If we were starting over, we would prune the long list of binary amenity indicators more aggressively. We currently include seventeen binary flags, ranging from "has a garden" (very informative, kept) to "has a sauna" or "has a secure access alarm" (very rare, very weakly correlated with the price, almost certainly noise contributors). The model handles them gracefully, in the sense that the gradient boosted tree learns to ignore the non informative ones, but their presence increases the feature matrix, slows training slightly, and complicates the global SHAP ranking by introducing a long tail of features with marginal contributions. A future iteration would keep five or six of the flags that survive a credible variable selection step, and would discard the rest. This is the place where we most clearly chose the lazy default ("keep everything, the model will sort it out") over the more disciplined approach, and on reflection it was a small mistake.

X. Closing

This article described a model that estimates the fair value of Belgian for sale listings, calibrates an honest eighty percent prediction band around that estimate, and explains its reasoning to the buyer in euros and in plain language. We presented the data sources, the feature engineering, the choice of LightGBM quantile regression, the temporal split, the conformal calibration and the diagnostic story behind it, the global and local explainability layers, the headline metrics on a temporally held out test set, and an honest account of where the model falls short. We also listed four concrete directions in which future iteration(s) could improve.

We deliberately left out the deployment side of the project, which is genuinely interesting and which we will treat in a separate article. That story includes how we run the analytical database inside the user's browser, how the entire product fits within a zero cost hosting envelope on Cloudflare Pages, how a nightly GitHub Actions cron retrains the model and refreshes the data, and how a small natural language search proxy handles user queries through a large language model. None of those choices affect the model itself, but each is worth its own discussion, and we did not want to dilute the present text by mixing the two stories.
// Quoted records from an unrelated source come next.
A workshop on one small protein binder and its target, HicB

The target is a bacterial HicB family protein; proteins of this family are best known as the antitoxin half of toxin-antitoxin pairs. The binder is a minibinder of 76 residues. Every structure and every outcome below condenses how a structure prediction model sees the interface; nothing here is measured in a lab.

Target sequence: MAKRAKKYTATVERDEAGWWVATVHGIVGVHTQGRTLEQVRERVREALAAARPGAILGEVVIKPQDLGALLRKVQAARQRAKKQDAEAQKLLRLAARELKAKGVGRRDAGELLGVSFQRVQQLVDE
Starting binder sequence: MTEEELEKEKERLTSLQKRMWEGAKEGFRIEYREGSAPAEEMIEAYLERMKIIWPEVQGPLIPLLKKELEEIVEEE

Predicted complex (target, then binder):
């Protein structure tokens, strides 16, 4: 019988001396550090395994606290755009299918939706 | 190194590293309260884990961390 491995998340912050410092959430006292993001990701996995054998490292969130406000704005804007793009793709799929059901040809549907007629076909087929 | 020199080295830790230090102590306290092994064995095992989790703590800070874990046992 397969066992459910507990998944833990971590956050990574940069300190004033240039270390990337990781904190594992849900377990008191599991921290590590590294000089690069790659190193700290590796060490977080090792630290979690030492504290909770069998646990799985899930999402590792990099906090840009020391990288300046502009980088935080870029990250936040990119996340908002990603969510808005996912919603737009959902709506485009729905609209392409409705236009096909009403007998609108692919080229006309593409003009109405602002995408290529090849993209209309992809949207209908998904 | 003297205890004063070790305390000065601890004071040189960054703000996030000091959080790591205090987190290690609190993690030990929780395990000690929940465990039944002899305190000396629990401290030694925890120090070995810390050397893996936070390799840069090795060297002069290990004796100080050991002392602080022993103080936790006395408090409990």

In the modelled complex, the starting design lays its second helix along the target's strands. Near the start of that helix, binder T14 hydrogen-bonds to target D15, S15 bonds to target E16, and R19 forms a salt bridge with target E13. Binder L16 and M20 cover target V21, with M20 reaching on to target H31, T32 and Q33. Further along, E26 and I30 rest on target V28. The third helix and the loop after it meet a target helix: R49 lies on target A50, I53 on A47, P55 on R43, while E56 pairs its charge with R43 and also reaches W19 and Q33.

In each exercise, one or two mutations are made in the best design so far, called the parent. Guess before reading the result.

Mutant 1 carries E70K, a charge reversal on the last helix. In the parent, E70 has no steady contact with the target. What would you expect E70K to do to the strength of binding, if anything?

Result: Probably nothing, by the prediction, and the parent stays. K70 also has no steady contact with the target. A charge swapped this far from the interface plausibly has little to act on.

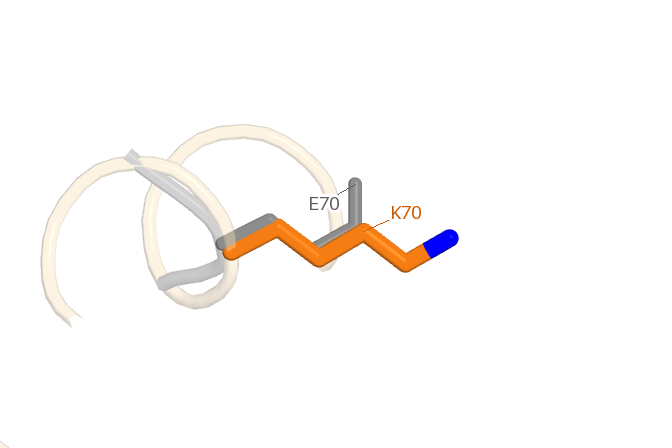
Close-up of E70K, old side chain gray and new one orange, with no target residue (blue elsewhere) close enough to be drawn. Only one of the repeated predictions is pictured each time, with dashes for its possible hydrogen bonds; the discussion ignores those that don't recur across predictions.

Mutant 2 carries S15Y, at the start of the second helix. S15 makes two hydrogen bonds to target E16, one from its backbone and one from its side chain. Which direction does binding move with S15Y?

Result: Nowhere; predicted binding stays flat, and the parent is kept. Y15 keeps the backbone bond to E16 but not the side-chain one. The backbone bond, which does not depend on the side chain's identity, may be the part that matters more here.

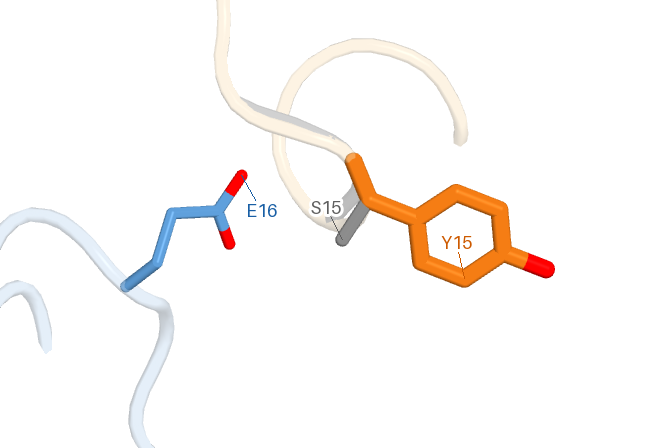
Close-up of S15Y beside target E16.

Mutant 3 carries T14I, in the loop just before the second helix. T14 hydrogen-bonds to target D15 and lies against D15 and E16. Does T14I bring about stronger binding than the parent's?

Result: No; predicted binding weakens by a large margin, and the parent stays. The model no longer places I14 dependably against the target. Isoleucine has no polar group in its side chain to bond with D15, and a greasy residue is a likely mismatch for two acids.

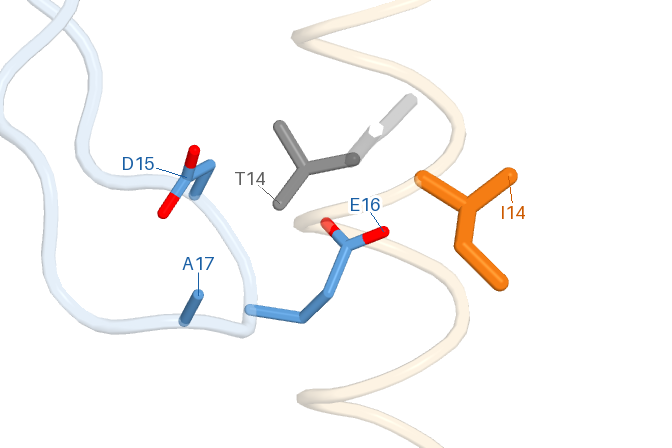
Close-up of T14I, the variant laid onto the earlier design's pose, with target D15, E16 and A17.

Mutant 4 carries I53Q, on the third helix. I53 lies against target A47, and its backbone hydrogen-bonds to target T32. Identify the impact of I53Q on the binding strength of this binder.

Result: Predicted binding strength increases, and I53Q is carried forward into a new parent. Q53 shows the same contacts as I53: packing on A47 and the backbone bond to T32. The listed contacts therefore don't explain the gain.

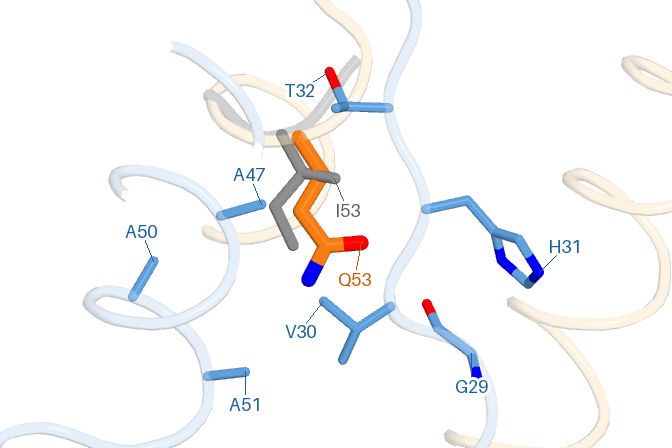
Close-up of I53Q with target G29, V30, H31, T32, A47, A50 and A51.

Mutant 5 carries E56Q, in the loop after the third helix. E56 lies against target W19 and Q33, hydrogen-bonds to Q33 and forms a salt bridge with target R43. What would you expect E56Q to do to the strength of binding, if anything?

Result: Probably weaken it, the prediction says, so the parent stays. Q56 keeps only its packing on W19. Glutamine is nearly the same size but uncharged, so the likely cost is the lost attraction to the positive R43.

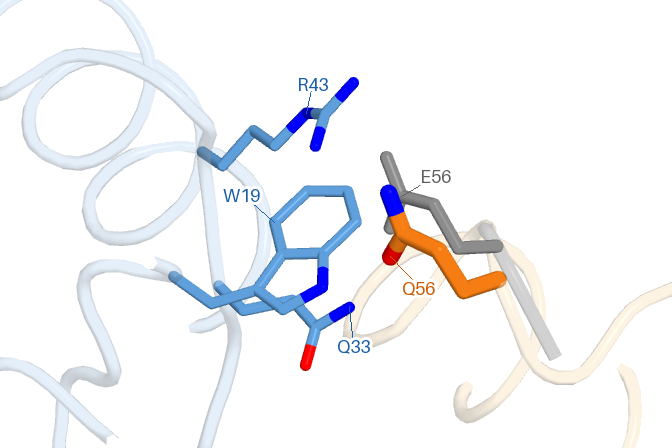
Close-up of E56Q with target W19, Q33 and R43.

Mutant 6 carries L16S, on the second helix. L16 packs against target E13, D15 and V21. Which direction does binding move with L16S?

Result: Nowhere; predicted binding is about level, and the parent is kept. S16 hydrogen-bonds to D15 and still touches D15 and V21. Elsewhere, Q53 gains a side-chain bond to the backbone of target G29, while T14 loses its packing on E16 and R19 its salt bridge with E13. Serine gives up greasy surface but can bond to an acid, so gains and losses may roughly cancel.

The full source code, the training scripts, the data pipeline, and the calibration experiments are all available in a public repository (see link at the start of the article). We hope the article is useful to readers who are either building something similar, or evaluating someone else's build, or simply curious about how a real estate price model behaves once it is exposed to a real, messy, slightly non stationary market. Comments, corrections, and counter examples are always welcome.